───── EXERCISE INPUT

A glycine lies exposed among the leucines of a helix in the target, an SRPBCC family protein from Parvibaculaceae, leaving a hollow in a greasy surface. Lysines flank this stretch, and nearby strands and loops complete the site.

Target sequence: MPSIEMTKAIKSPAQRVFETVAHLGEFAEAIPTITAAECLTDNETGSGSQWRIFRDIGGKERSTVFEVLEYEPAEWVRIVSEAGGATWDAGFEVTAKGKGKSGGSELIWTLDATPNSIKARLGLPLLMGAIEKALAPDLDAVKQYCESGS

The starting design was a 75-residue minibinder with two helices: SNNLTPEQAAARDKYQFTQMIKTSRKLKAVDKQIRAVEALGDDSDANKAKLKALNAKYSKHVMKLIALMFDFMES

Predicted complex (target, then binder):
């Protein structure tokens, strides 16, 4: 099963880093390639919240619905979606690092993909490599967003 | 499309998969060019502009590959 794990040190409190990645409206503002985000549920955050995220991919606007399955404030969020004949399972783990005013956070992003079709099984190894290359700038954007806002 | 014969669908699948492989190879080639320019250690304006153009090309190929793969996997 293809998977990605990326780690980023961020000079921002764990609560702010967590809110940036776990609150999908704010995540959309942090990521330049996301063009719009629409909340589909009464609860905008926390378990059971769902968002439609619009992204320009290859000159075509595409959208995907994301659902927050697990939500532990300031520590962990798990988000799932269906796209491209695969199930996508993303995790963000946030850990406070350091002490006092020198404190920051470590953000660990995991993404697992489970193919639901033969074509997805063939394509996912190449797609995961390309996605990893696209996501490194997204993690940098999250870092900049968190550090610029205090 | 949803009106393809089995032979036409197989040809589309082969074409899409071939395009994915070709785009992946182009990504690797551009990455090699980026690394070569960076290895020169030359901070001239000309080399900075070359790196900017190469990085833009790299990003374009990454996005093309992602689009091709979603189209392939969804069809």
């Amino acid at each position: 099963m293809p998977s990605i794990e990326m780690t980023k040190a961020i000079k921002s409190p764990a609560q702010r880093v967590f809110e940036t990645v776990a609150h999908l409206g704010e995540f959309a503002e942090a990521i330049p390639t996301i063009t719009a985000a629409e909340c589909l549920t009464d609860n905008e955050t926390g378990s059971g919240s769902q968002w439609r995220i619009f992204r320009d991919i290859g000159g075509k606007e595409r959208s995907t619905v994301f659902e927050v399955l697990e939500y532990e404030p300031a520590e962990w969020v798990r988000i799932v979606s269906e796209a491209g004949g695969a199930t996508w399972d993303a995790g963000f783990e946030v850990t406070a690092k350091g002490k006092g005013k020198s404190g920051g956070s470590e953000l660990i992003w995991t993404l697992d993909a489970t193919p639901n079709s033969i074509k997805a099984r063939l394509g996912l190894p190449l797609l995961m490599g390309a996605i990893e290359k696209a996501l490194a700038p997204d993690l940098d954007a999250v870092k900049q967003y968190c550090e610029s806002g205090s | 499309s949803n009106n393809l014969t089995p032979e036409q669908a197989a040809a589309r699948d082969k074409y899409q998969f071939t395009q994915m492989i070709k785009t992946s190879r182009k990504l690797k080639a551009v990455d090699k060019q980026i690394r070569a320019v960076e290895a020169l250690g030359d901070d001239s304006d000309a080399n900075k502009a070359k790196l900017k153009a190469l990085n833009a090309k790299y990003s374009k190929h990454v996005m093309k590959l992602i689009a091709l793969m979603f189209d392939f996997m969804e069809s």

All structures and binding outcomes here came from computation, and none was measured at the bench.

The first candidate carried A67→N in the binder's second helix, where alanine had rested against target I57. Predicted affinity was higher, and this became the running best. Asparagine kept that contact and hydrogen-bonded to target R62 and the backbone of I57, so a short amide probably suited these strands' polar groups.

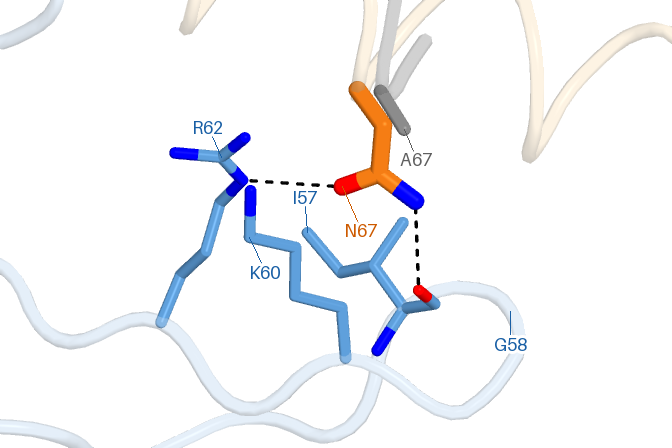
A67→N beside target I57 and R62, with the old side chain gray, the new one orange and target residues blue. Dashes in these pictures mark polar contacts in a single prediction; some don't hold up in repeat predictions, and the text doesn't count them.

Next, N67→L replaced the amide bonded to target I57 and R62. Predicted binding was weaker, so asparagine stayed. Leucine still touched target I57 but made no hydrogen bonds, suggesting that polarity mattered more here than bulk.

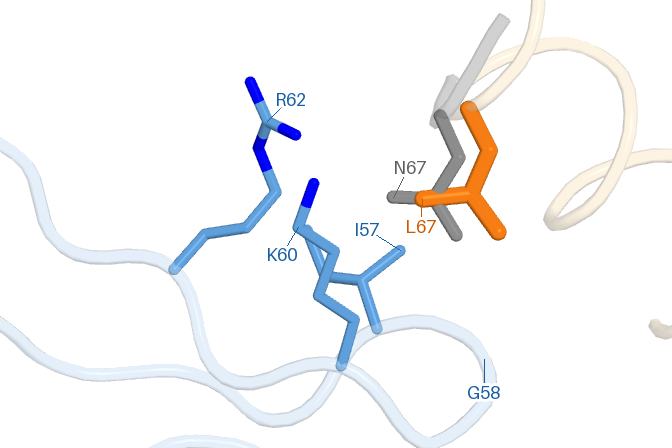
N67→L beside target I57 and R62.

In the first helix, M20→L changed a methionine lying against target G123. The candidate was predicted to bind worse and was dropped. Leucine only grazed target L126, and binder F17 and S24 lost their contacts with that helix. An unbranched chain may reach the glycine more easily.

──────────

• [EXERCISE OBJECTIVE]
Using the listing above, state the count of lines that include "bonded" and nothing else.

• [ANSWER]
2